Oil futures climbed, with US prices topping $60 a barrel, after a monthly report from OPEC forecasting a jump in economic activity and oil demand, aided by the US's $1.9T COVID aid package & the rollout of vaccines, helped buttress sentiment in crude markets.  A report on Chinese intl trade also provided further evidence that an economic rebound was taking hold in one of the biggest importers of crude.  However, concerns about a slowdown in the rollout of the COVID vaccine, including a call for an immediate pause in the rollout of the JNJ one-shot vaccine, has raised some concerns about how quickly the US economy will bounce back from the pandemic.  In  monthly report, OPEC said it expects the bulk of consumption of energy products to pick up in H2-2021, after fresh coronavirus outbreaks result in fitful economic recoveries in many parts of the world in the next few months.  “The year started with new waves of COVID-19 infections, necessitating renewed lockdown measures in many OECD economies. Therefore, the bulk of consumption growth is expected to take place in 2Q21 and 3Q21,” the report read.  OPEC increased its 2021 global oil demand forecast by 100K barrels a day from its previous expectations.  It expects global oil demand to climb by about 6M barrels per day to reach 96.5M barrels per day this year.  OPEC also raised its forecast for global economic growth to 5.4% from 5.1%.  The “upward revision mainly takes into account a stronger economic rebound than assumed last month…supported by stimulus programs and a further relaxation in COVID-19 measures, amid an accelerated vaccination rollout,” the report added.  Geopolitical tensions also were helping support crude values.  Oil futures finished higher yesterday, as reports that Yemen's Iran-backed Houthi rebels attacked a Saudi oil facility lifted tensions in the oil-rich Middle East.

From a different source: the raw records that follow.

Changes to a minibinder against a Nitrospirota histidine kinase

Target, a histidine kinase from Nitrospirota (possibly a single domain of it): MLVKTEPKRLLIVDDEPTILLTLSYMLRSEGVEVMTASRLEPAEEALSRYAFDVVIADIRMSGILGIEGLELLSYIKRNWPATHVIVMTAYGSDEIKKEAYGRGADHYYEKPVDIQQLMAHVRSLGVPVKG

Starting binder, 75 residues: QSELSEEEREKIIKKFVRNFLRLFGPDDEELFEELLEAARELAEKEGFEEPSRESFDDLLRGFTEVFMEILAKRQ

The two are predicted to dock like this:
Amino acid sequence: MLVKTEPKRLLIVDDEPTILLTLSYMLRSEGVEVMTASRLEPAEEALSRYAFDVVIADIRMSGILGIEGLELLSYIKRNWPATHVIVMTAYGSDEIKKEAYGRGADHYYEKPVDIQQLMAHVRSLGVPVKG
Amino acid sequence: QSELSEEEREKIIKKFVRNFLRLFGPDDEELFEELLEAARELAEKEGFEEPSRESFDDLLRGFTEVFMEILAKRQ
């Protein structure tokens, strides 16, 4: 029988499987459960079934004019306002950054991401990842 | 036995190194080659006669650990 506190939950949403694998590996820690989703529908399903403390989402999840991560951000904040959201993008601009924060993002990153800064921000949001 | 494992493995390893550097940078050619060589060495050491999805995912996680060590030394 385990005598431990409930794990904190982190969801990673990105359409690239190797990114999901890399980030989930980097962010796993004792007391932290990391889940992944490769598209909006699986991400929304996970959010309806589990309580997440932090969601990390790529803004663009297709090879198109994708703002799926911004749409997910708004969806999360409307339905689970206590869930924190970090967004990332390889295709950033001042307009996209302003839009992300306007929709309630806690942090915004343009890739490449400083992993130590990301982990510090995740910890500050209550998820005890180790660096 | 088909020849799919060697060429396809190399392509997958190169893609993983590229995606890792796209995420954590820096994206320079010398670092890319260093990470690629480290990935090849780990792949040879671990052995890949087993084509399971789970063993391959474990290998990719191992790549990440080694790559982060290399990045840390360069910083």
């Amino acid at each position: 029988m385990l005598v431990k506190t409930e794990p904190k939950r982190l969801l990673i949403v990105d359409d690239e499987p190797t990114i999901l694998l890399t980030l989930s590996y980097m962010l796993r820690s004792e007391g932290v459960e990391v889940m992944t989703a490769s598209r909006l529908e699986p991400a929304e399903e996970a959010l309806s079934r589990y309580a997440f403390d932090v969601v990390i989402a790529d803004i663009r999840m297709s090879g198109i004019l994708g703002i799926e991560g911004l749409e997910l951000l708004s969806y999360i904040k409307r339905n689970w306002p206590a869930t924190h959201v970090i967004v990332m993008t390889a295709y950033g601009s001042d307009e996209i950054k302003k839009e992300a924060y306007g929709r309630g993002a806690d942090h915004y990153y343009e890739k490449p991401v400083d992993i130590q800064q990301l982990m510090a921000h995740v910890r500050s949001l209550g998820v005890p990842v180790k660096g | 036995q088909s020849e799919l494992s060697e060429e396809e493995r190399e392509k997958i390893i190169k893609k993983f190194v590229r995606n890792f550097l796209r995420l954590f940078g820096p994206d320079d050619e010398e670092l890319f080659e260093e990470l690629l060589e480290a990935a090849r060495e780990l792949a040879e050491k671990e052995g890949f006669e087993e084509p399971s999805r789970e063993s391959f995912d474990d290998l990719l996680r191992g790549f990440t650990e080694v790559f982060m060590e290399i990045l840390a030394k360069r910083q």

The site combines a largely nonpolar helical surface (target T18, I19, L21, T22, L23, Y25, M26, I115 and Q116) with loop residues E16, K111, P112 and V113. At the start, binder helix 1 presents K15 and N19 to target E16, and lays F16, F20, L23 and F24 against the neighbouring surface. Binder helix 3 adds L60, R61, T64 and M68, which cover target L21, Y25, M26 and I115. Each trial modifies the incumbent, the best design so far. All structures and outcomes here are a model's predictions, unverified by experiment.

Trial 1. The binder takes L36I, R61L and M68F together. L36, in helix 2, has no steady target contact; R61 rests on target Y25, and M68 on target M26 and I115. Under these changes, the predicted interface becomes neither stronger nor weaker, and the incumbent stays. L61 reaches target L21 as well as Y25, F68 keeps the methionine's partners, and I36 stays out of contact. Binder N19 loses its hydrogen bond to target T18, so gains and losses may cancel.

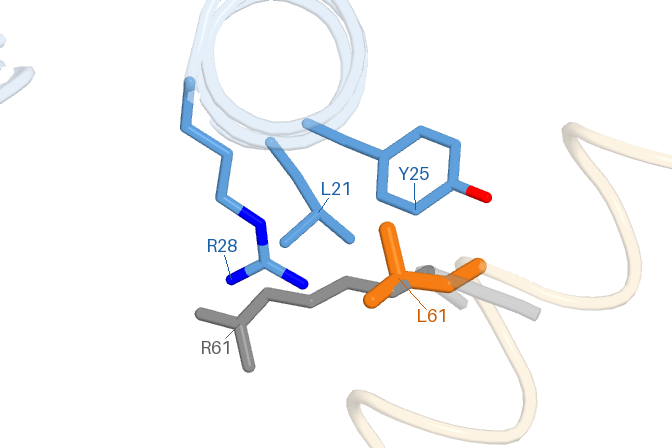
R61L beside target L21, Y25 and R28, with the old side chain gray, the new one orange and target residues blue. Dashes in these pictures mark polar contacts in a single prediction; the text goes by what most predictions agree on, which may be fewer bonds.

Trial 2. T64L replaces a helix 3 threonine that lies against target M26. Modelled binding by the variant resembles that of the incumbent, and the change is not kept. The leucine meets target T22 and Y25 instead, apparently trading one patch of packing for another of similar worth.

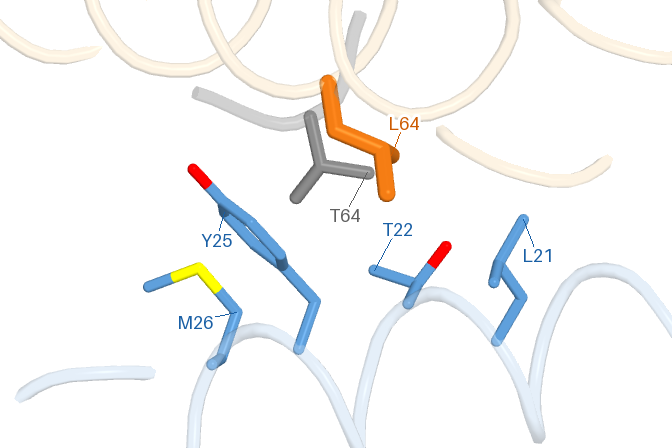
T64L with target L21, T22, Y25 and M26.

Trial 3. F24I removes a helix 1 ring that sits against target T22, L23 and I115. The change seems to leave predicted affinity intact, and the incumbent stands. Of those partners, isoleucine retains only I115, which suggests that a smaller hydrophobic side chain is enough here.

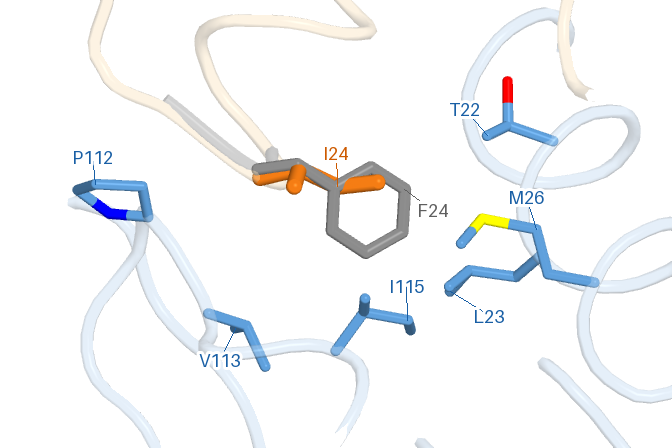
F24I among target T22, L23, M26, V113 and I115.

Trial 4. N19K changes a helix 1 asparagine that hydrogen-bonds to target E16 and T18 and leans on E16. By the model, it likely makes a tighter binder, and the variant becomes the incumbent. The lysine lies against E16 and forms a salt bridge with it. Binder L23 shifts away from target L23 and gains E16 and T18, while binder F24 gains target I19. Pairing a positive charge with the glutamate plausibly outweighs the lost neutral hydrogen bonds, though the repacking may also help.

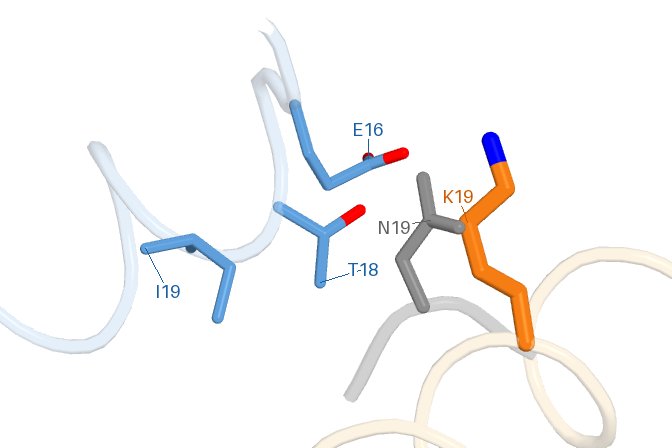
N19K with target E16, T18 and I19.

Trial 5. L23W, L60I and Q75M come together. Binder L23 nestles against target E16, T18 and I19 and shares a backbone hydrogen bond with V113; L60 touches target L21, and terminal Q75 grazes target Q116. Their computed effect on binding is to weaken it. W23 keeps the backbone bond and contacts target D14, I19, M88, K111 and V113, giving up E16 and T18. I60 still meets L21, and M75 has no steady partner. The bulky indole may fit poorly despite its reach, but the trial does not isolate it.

U.S. oil prices top $60 a barrel on hints of an uptick in demand

Mixed signals for investors to digest.  The pause on JNJ vaccine puts a damper on the economic recovery.  However the popular stock averages are close to their records & oil went back over 60.  The bulls are feeling pretty good even with an uncertain future for the next spending bill from Congress.  But negative thinkers bought gold & Treasuries.